How to ensure a smooth converged comms transition

Converged communications describes the process of bringing together numerous channels to create a single communications environment that is usually accessed via a screen and a keyboard.

Having been bandied about for many years, the concept of the converged enterprise is finally becoming a reality. In particular, the emphasis has shifted from a technology-oriented view of convergence, to a more holistic view, with the impact on working practices and processes within the business coming more to the fore.

There are clear benefits associated with convergence. Cost is an obvious one ­ – using one infrastructure for voice, video and data services, for example, will lower total network operating costs. But benefits extend beyond such savings.

For example, employee productivity can be enhanced by making access to colleagues easier through such features as follow-me messaging. Additionally, converged communications can give companies a more competitive edge. For example, it can enable companies to offer customers seamless, efficient and effective access to internal experts.

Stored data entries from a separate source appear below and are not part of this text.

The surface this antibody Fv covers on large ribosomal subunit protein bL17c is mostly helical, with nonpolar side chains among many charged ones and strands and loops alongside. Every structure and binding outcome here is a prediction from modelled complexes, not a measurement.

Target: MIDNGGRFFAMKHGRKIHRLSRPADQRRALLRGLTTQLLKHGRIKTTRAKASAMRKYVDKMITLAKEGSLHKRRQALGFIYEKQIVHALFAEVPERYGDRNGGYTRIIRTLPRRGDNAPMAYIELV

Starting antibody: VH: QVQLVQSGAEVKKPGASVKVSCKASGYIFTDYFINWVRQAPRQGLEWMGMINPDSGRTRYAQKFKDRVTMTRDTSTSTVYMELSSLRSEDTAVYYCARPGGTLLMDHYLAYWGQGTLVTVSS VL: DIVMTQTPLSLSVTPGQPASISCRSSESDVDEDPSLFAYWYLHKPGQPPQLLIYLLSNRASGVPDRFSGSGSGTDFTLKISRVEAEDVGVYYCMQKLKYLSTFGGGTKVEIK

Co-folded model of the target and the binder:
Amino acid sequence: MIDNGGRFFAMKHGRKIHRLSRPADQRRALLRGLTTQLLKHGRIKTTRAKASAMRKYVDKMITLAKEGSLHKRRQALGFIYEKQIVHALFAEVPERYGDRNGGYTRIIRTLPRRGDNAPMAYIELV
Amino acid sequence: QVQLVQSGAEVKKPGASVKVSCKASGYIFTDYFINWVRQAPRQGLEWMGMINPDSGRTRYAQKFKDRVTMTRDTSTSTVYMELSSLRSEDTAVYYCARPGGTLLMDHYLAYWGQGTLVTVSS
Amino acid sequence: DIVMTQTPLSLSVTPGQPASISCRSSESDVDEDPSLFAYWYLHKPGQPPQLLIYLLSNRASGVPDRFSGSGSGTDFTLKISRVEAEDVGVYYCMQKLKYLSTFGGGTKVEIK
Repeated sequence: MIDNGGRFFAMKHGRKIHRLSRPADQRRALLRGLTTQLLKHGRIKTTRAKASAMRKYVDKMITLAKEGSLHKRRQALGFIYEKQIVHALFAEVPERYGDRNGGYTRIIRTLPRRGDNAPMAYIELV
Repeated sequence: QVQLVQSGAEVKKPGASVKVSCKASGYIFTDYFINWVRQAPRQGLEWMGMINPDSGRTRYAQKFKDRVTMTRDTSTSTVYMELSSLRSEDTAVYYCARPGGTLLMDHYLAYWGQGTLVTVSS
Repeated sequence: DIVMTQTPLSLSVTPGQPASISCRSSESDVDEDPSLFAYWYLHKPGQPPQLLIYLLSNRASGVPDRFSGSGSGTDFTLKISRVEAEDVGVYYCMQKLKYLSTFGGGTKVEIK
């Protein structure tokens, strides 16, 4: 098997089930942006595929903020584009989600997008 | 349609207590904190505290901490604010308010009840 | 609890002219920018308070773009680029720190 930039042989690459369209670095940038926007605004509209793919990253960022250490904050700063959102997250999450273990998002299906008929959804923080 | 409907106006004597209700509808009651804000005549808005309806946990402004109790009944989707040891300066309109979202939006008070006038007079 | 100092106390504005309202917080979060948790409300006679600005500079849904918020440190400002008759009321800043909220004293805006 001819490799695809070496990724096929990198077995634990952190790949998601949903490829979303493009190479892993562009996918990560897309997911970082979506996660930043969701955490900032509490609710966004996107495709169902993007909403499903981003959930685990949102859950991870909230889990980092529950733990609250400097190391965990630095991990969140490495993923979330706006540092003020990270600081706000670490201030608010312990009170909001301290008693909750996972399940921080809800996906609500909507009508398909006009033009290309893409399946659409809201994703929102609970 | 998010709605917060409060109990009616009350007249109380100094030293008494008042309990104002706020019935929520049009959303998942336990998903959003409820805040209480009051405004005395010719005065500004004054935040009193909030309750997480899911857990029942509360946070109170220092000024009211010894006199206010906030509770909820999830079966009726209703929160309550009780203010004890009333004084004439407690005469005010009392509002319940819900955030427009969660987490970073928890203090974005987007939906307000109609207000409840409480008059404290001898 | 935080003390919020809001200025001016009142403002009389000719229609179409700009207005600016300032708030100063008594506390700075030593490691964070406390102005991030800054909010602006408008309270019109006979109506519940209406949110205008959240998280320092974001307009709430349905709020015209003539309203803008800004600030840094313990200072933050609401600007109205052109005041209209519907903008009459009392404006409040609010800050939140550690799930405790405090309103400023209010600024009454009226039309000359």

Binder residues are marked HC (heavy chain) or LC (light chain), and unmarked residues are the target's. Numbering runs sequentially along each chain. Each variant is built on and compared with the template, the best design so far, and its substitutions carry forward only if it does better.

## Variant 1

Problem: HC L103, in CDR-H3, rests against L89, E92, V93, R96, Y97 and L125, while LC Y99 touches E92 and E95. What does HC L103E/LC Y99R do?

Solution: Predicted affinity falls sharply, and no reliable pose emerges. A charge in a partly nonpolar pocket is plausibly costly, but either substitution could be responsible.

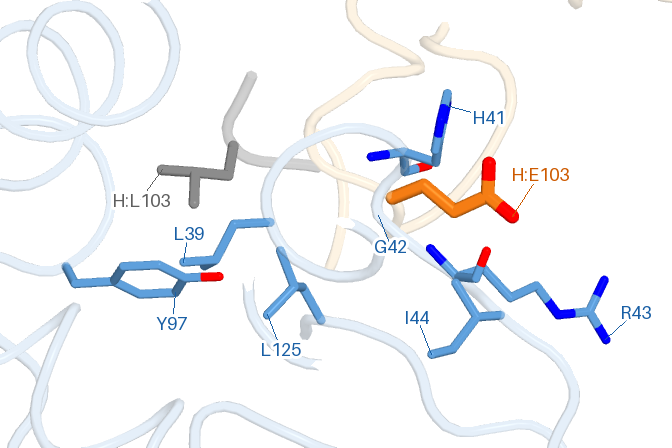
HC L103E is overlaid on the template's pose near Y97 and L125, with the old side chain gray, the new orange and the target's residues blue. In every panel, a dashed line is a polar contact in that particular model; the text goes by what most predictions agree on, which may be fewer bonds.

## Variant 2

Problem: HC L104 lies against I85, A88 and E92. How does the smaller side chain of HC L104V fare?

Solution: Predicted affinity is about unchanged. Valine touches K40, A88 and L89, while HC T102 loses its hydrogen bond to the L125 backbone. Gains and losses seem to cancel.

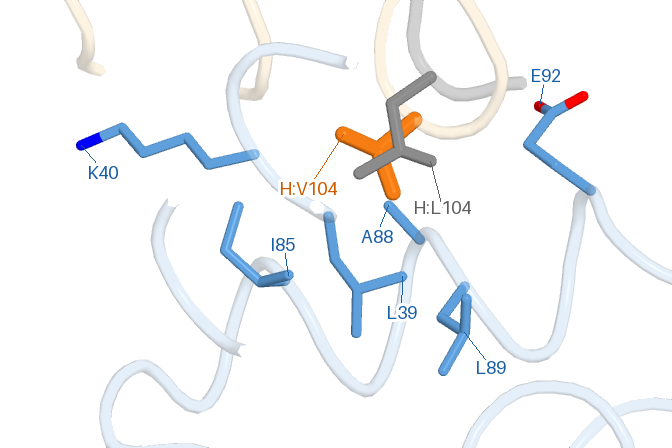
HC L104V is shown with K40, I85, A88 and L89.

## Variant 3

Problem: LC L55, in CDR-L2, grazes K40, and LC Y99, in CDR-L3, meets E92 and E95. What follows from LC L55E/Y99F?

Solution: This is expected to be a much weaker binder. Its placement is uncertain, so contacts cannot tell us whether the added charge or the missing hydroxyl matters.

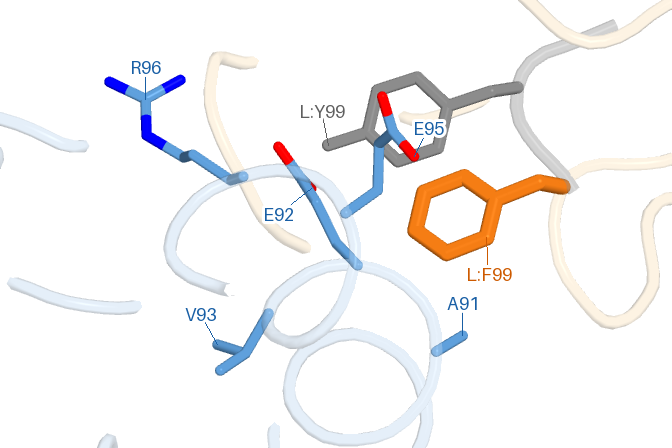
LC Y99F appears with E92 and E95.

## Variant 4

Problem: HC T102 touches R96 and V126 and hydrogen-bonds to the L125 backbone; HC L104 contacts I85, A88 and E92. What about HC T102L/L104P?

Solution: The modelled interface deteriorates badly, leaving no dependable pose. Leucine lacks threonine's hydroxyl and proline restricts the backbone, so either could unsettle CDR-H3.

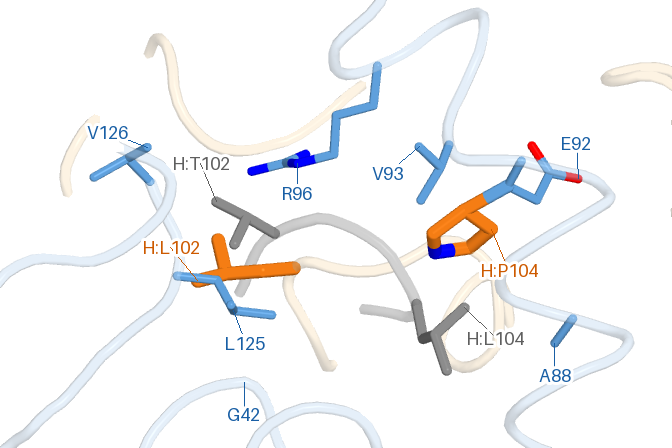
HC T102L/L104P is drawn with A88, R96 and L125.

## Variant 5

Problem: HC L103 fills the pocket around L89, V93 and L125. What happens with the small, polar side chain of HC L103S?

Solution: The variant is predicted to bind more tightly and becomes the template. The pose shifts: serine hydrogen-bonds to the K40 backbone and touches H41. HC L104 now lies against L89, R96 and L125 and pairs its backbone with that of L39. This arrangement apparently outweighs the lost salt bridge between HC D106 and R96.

To ensure a smooth and successful transition towards a converged environment, businesses need to ensure that a core set of factors are taken into account:

  • Ensure the organisational requirements from a converged environment are clearly laid out from the outset. This should take into account both the underlying infrastructure and the applications. While responsibility for implementation will reside with the IT department, the process must take into account the needs of the whole organisation, both at the inception of a converged environment, and on an ongoing basis. In defining these requirements, keep focused on the requirements of the business, and do not get distracted by clever, but superfluous, features.
  • Verify that the network can handle the applications that will be run over it, and ensure quality of service and security are properly handled. Underestimating how much will be loaded onto the network can be disastrous in terms of remedial cost and disruption, and the impact on user confidence and acceptance. Thorough testing using network assessment tools is essential, as is having clearly defined plans in place in case of the network failing to deliver an acceptable quality of service.
  • Put all potential suppliers through a thorough assessment process. Incumbent suppliers must be assessed to ensure they can deliver in the new environment, while new ones must likewise be checked to ensure they can make the grade. A converged communications environment will require solutions from a variety of sources. If a single point of contact is preferred, consider the channel ­ – resellers, integrators, and so on. Will a telecoms provider be able to deliver, or is an IT services company the best route?.
  • Go for solutions based on open standards wherever possible, deviating only if there is a very good reason to do so. Enterprise communications is a dynamic environment and interoperability should be a core requirement.
  • Ensure that employees throughout the organisation know how to work in the converged environment. The benefits around productivity, efficiency, and competitive advantage can only be realised if staff know how to use and exploit converged communications. And the only way to ensure this is through training. From an end-user perspective, anticipate and plan for a settling-in period, where a greater level of support will be required.
  • It’s fine to go slow. Enterprises should not take a big-bang approach to moving to a converged environment, but rather go for a gradual scale-up and scale-out operation. This gradual approach will allow weaknesses to be indentified and rectified in a more controlled environment, as well as allowing best practice to be determined, as convergence is extended throughout the organisation.

    Converged communications promises to accelerate business processes and remove frustration and friction from communications in general, and increase confidence levels. But it is essential that enterprises understand what they need from convergence, and what benefits it will bring in both systems and business terms.

    Thorough internal assessments, based on needs rather than wants, together with an extensive review of available solutions and potential suppliers will provide a sound basis for informed decision making.